Our research team has been developing network inference and analysis methods, collected into the Network Zoo (http://netzoo.github.io), with implementations in R, C, MATLAB and Python. The growing community of users of these network resources, the increasing interest in learning how to apply network inference methods, and the need to ensure that published analyses are fully reproducible led us to develop Netbooks (http://netbooks.networkmedicine.org), a hosted collection of Jupyter notebooks that provide detailed and annotated step-by-step case studies of GRN analysis. These case studies (Fig. 1a and Supplementary Table 1) include recreation of a published comparison of inferred GRNs between cell lines and their tissues of origin, a comparison of regulatory networks between two pancreatic cancer subtypes, a study of regulatory changes in glioblastoma that implicated PD1 signaling in outcomes, and the inference of trans-regulatory effects in breast cancer.

Fig. 1 ∣. Netbooks contains a catalog of 19 case studies in regulatory genomics using the Network Zoo tools.

a, Netbooks collection includes case studies in cancer genomics and network medicine using a variety of network reconstruction and analysis tools. Row number corresponds to case study number in Supplementary Table 1. TF, transcription factor. b, Web server design enables users to run and modify existing case studies and create new notebooks.

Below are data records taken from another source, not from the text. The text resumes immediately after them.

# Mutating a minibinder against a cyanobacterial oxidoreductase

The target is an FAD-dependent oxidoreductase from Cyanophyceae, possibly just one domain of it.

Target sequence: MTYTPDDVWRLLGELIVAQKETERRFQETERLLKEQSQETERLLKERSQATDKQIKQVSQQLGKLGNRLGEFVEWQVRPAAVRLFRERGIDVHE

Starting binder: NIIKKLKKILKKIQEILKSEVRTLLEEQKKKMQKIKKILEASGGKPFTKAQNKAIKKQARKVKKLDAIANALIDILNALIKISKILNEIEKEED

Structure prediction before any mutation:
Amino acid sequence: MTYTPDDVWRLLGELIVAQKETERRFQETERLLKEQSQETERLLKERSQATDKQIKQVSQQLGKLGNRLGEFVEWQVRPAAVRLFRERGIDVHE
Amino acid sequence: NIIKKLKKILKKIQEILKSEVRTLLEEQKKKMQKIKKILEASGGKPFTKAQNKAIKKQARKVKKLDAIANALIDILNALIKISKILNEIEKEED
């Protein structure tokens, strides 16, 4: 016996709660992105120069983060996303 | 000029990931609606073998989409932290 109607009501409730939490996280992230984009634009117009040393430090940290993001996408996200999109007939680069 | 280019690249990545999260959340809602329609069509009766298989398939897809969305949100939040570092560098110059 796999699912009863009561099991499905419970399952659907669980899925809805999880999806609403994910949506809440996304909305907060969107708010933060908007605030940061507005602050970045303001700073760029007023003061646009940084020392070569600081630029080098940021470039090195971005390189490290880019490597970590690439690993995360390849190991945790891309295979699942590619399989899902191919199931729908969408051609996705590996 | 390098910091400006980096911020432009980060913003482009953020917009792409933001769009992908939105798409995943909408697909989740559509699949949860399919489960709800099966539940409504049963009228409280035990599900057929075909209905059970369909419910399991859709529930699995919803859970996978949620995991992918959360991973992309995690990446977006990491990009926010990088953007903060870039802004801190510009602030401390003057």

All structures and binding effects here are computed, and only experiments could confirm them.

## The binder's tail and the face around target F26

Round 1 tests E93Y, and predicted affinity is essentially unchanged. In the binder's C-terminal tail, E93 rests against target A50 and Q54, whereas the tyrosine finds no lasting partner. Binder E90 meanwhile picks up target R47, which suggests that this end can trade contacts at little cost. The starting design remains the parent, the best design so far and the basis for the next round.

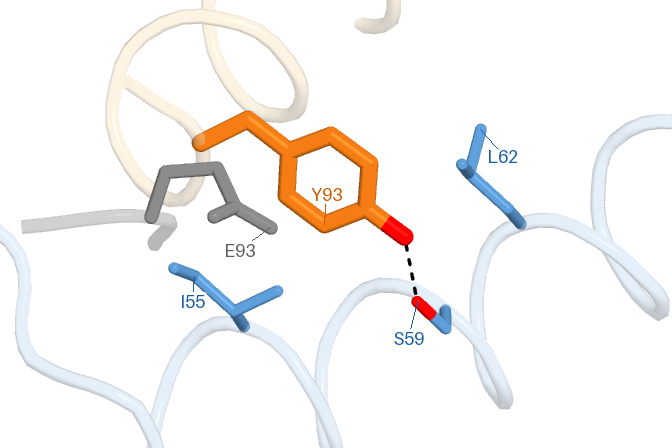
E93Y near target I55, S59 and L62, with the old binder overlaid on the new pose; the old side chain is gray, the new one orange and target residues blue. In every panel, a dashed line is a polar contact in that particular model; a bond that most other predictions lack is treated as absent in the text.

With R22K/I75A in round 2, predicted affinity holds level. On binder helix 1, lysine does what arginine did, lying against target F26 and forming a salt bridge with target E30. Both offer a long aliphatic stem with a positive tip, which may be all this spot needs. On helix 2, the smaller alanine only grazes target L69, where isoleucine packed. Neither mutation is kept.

Netbooks allows users on any device to access the resource using a web browser and without login (Supplementary Note 1). Each access creates a new instance on the server with a unique user token and provides read-and-write disk space, memory and dedicated CPU resources (Fig. 1b). The welcome page contains a set of simple notebooks called ‘vignettes’ that detail basic input, calling and output for GRN inference methods installed on the server, together with their usage and program parameters. The case studies are grouped by the programming language (either R or Python) chosen for the example, and users can run and modify the notebook for each case study to understand how changes in input or parameters affect the results. Users can also create their own notebook using R or Python kernels and a preinstalled set of packages and tools.

A primary motivation behind the development of Netbooks has been our group’s longstanding interest in promoting reproducible research. While we have long made our primary code and data available, we recognize that potential users seeking to replicate our results can struggle with not only the installation of the software, but the correct version of the programming language, software environment and associated software dependencies; these issues have been recognized as a barrier to reproducibility in other fields, including machine learning⁸. Netbooks solves these software environment problems by creating a containerized version of the operating system configuration that allows analyses to be reproducibly rerun over time.

We have used Netbooks to test new network inference pipelines and methods, and to provide reproducible versions of results (including recreation of figures) in both published manuscripts⁹ and those submitted for review and posted on the arXiv preprint server¹⁰. Posting analyses to Netbooks has the advantage of providing anonymous access to new methods or analyses during the peer review process and allows reviewers to investigate questions they might have otherwise raised in their reviews.

We are continuing to expand the catalog of case studies and welcome submissions from the community of Network Zoo users. We will also add examples in Netbooks as we develop new methods that take into account an ever-growing quantity of published multi-omic data, thus ensuring that these methods are also reproducible.